三月,与北方之北来说,基本上还笼罩在寒冬的余威之下,虽也有些春的迹象,但却并不明显,如星星之火,还不具备燎原的能力。
这时的风向还是以东北或是西北为主,扫过脸上如刀刮针刺一般,甚至比深冬的北风感觉还要冷一些;手也是如此,在户外露上一会,便热量尽失、关节僵硬、指尖发麻,如痛风发作一般疼痛,很是难受,即便藏回兜里也需要好一会才会暖和过来。行人身上的棉服依然没有脱去,尤其是年纪稍大和身体较弱者蚕宝般躲在厚厚的羽绒服里还会觉得冷,于是围脖、帽子、口罩齐上阵,把自己捂成了紧实的粽子。有些年轻力壮的主儿会拿出傻小子睡凉炕的勇气换上时尚的棉袄或是绒衣,给灰暗色为主的人流增添一抹亮色,但看看他们缩头、弓腰、搓手、捂耳、小步疾行的样子,便会知道年轻的火力终究抵不过低温的侵袭,要风度不要温度是要付出代价的。
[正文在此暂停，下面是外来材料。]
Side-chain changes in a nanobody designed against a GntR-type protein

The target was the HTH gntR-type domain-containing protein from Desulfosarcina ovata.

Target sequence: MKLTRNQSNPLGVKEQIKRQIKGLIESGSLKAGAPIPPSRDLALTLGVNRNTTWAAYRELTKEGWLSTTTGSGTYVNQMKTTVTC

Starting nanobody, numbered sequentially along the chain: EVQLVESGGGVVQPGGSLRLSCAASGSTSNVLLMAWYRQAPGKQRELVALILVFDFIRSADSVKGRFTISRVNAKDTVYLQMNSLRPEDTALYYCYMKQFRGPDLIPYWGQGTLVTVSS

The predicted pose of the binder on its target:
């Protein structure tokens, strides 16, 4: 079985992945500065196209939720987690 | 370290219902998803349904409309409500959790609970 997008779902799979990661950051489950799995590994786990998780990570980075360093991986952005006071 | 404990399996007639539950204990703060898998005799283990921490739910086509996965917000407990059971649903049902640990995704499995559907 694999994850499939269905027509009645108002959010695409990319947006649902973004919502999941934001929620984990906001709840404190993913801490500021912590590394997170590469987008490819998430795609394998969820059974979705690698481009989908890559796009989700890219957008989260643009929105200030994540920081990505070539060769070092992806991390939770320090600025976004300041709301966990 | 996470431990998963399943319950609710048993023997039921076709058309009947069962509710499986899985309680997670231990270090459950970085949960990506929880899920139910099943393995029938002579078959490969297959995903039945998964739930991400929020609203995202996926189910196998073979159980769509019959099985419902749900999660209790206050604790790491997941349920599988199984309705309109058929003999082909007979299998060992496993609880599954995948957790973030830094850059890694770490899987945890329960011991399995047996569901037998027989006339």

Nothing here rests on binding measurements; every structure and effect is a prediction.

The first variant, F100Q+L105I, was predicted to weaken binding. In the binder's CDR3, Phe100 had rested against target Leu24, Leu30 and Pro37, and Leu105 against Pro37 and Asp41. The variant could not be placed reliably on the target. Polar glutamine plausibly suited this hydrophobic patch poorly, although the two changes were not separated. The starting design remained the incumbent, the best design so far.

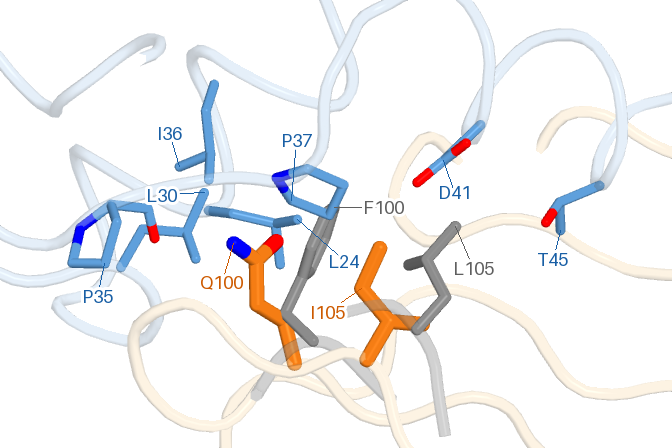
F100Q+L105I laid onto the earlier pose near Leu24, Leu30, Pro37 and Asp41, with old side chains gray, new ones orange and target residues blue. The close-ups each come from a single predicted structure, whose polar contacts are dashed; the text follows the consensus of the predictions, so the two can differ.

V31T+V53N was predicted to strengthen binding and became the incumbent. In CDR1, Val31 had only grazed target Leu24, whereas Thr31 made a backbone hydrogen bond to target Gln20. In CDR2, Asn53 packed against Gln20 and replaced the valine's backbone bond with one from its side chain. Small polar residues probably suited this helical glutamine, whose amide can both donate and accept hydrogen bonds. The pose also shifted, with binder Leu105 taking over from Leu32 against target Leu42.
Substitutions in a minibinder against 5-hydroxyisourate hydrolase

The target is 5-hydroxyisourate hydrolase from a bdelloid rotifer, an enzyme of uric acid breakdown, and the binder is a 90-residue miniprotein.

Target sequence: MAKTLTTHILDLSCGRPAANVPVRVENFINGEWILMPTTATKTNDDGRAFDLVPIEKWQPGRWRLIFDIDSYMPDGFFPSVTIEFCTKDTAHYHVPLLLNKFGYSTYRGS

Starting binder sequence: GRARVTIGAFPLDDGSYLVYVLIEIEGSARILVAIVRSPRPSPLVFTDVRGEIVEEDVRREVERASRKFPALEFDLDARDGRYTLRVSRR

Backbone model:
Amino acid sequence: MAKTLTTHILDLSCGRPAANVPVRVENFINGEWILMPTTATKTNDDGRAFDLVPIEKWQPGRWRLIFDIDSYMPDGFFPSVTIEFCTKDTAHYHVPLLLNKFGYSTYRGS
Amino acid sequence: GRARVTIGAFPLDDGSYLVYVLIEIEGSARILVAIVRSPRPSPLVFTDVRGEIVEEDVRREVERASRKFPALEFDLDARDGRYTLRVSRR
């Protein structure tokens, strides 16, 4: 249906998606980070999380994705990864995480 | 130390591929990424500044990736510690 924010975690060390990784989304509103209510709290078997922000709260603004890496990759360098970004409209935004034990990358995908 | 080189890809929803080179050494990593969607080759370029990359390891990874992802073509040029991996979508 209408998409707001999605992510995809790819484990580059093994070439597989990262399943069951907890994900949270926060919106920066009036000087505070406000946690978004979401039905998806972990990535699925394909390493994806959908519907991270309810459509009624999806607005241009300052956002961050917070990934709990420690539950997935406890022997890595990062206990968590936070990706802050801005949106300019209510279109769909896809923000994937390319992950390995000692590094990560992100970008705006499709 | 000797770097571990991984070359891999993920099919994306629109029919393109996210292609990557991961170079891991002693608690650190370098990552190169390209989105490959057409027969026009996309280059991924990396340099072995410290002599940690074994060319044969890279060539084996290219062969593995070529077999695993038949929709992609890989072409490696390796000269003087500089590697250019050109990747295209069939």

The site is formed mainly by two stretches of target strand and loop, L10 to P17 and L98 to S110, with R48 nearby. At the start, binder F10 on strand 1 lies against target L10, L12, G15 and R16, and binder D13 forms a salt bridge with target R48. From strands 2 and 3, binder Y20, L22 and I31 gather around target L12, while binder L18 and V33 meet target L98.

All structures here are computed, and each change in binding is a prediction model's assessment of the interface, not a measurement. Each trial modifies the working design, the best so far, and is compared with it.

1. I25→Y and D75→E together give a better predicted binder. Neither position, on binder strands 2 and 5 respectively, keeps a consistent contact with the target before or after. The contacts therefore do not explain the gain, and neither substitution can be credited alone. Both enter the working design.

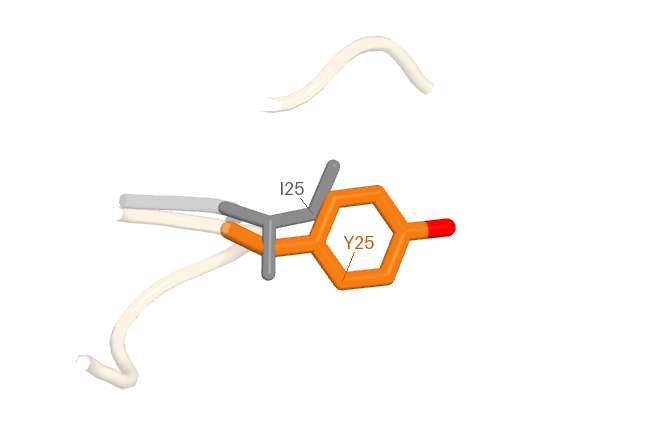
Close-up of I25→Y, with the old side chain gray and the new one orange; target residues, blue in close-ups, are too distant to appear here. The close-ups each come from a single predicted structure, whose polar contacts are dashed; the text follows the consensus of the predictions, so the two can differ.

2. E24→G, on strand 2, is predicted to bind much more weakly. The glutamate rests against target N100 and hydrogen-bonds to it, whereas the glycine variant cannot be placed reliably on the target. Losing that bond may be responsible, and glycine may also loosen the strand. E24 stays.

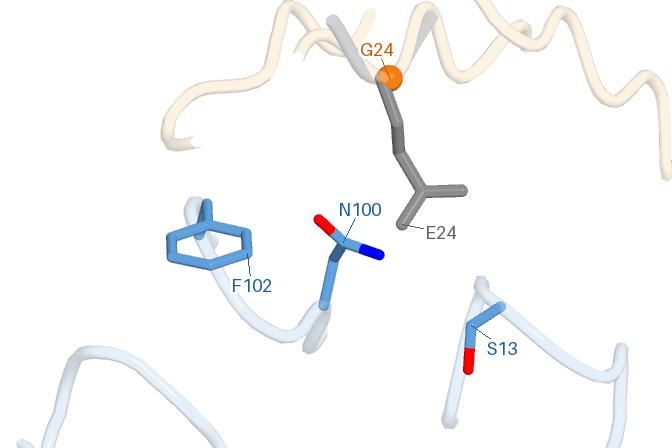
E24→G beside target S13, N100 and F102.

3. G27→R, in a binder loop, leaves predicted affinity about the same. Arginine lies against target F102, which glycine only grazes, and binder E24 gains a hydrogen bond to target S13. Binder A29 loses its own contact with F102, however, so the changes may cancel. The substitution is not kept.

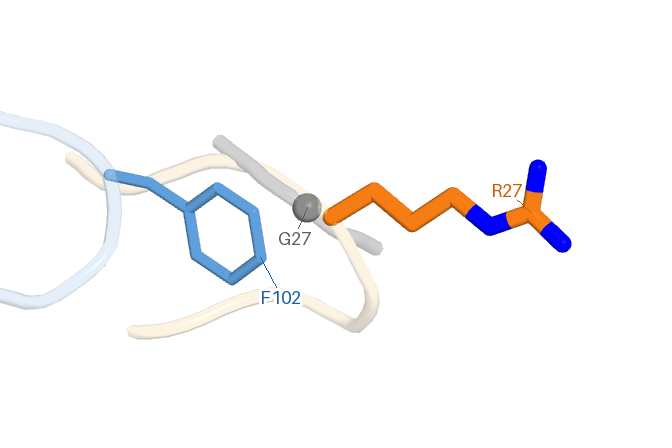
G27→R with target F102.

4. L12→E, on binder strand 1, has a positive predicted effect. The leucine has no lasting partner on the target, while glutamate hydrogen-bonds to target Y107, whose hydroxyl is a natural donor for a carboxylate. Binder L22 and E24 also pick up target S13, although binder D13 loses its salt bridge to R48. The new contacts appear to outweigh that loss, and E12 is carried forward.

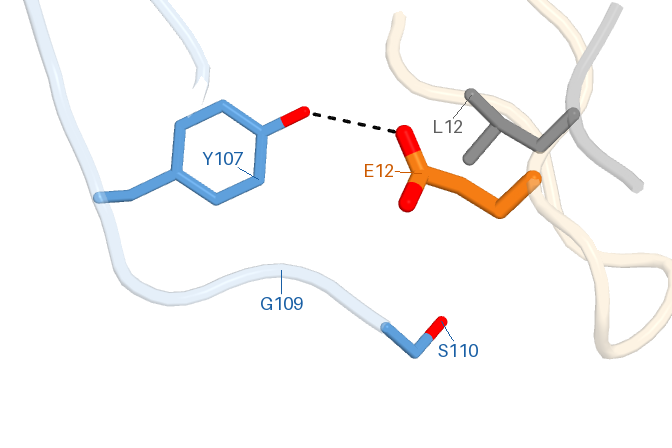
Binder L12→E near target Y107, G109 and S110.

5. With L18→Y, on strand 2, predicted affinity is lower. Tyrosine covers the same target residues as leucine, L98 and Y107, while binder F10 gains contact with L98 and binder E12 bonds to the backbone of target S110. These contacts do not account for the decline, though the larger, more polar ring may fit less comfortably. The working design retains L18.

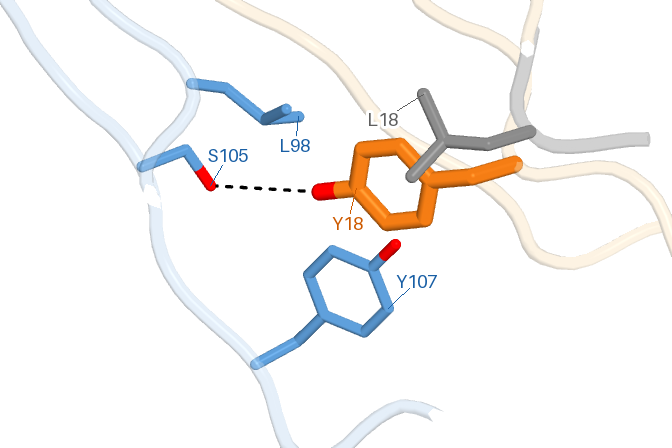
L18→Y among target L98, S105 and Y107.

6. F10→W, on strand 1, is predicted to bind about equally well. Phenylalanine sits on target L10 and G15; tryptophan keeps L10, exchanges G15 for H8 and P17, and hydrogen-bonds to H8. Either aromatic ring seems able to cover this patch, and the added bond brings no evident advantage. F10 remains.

但三月的风冻人不冻水。同样的冷风,吹得人缩手缩脚,但却可以将冰雪融化。风过之处,雪堆消瘦下去,往日的洁白污上一层尘土,雪花溶结成冰晶样的颗粒,在阳光下渗出滩滩的水迹,仿佛告别的泪水弄花了容妆。原本坚如磐石的冰面也在不知不觉间变得脆弱,若一只脚踏上去,伴随着咔咔的断裂声,一条条裂纹便会如神经束般延展开去,像一幅抽象画,充满玄妙的质感。淘气的小孩的一块石头落在冰面上,瞬间便会砸出一个窟窿,溅起朵朵的水花。冰面和岸边土石的亲密关系已经不复存在,越来越大的缝隙如同不能愈合的伤口,不断地渗着冰水,浸透了岸边的泥土,水印由深及浅,计数着冰面融化的进度。岸边遛食的鸭子闻讯而来,站在浅浅的河水中流连,不愿离去,翅膀抖落的水滴如一场微型降雨,在狭小的水面荡起圈圈的涟漪,遁入冰下,冲上岸堤。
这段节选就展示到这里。